Asthma is a disease in which inflammation is triggered by environmental factors, obstructing the airways. The obstruction may be due to edema, smooth muscle spasms in the walls of the bronchioles, increased mucus secretion, damage to the epithelia of the airways, or a combination of these events.

Those with asthma or edema experience increased occlusion from increased inflammation of the airways. This tends to block the airways, preventing the proper movement of gases. Those with obstructive diseases have large volumes of air trapped after exhalation. They breathe at a very high lung volume to compensate for the lack of airway recruitment. The pulmonary circulation pressure is very low compared to that of the systemic circulation; it is also independent of cardiac output.

Recruitment is the process of opening airways that normally remain closed when cardiac output increases. As cardiac output increases, the number of capillaries and arteries that are perfused filled with blood increases. These capillaries and arteries are not always in use, but are ready if needed. However, at times, there is a mismatch between the amount of air ventilation, V and the amount of blood perfusion, Q in the lungs.

Dead space is characterized by regions of broken down or blocked lung tissue. Dead spaces can severely impact breathing due to the reduction in surface area available for gas diffusion. As a result, the amount of oxygen in the blood decreases, whereas the carbon dioxide level increases.

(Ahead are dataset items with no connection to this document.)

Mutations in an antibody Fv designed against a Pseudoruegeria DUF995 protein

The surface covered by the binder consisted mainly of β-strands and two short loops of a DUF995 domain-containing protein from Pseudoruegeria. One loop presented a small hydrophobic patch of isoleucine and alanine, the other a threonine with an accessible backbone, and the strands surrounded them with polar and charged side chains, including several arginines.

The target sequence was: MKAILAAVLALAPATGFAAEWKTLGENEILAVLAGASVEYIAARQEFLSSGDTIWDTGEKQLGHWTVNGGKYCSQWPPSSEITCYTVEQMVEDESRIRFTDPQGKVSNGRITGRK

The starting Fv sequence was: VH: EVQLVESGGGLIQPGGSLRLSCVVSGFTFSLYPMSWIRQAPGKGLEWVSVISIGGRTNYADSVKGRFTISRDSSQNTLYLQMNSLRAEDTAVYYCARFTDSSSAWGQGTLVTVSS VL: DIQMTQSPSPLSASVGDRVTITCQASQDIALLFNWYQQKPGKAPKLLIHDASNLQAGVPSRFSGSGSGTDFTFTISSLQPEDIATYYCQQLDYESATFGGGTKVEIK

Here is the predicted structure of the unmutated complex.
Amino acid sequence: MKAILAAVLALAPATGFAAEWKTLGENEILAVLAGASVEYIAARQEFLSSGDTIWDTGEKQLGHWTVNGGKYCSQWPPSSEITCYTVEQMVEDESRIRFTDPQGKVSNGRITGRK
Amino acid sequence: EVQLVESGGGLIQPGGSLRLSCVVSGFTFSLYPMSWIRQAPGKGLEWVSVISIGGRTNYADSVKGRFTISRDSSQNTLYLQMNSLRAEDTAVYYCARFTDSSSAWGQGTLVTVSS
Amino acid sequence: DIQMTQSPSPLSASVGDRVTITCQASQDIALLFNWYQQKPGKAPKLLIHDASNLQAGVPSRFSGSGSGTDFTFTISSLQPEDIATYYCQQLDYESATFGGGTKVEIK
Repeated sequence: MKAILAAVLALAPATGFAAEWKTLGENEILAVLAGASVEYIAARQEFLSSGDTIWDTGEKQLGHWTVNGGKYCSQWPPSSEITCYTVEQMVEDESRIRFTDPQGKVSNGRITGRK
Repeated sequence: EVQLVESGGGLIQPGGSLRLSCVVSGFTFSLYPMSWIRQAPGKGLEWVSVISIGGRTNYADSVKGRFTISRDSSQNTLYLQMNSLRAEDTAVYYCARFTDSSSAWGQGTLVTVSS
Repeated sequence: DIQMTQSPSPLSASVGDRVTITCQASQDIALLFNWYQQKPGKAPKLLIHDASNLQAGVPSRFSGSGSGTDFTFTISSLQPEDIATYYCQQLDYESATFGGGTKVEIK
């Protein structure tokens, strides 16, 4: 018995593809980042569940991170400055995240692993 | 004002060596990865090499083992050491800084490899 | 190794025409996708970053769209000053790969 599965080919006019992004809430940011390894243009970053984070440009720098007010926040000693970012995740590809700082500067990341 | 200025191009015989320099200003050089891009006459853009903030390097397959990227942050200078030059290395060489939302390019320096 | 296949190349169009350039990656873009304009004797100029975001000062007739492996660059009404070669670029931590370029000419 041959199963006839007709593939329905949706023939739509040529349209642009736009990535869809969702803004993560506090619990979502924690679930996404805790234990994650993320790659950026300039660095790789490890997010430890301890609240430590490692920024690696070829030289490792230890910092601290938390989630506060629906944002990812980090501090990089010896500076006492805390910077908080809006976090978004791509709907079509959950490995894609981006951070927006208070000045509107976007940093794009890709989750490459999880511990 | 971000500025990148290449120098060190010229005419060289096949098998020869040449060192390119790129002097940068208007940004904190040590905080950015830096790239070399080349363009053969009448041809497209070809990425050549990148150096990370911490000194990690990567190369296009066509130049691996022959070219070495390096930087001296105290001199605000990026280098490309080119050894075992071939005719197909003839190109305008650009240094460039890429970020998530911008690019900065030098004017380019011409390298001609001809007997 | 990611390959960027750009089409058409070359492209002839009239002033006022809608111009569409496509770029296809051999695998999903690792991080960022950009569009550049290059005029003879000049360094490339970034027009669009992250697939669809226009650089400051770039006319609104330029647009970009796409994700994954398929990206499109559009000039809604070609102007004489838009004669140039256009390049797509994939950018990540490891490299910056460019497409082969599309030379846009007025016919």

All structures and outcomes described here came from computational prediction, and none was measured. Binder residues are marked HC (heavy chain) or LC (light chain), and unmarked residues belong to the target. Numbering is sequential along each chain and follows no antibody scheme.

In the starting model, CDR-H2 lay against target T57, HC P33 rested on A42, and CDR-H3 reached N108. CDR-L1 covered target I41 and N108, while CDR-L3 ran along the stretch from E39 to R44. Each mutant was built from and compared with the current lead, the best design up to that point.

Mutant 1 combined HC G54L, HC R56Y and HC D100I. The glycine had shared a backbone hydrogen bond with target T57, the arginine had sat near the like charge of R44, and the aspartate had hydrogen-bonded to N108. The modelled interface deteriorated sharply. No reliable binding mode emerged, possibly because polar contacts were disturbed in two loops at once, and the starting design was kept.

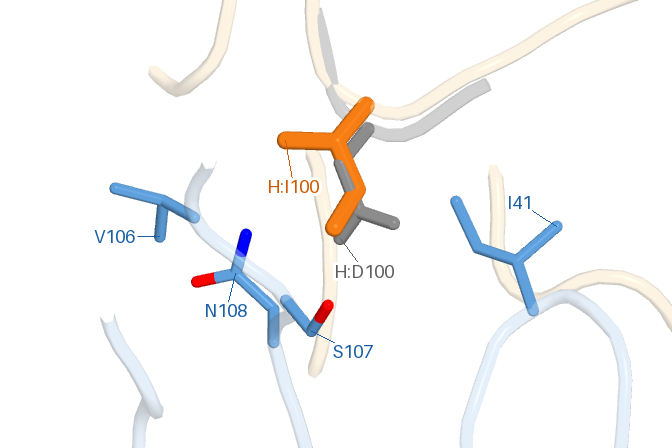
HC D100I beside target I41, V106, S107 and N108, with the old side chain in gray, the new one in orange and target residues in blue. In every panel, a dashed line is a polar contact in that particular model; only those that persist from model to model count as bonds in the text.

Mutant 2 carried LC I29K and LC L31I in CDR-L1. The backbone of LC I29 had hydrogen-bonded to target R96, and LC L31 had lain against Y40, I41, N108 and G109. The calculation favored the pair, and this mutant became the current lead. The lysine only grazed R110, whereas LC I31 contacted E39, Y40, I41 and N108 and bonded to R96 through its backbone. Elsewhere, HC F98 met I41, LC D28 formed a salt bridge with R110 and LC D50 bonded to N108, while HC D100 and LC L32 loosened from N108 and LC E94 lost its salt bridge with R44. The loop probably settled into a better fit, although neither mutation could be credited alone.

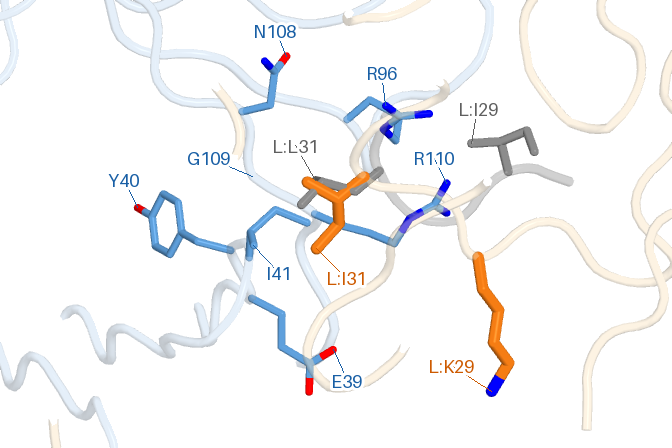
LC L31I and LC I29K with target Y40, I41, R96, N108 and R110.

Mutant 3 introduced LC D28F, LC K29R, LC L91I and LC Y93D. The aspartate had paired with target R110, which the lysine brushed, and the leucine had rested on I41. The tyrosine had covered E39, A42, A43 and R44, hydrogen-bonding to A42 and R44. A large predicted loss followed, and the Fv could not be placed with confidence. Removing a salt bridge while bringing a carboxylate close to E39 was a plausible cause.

Anatomical dead space, or anatomical shunt, arises from an anatomical failure, while physiological dead space, or physiological shunt, arises from a functional impairment of the lung or arteries. An example of an anatomical shunt is the effect of gravity on the lungs. The lung is particularly susceptible to changes in the magnitude and direction of gravitational forces.

When someone is standing or sitting upright, the pleural pressure gradient leads to increased ventilation further down in the lung.

As a result, the intrapleural pressure is more negative at the base of the lung than at the top; more air fills the bottom of the lung than the top. Likewise, it takes less energy to pump blood to the bottom of the lung than to the top when in a prone position lying down.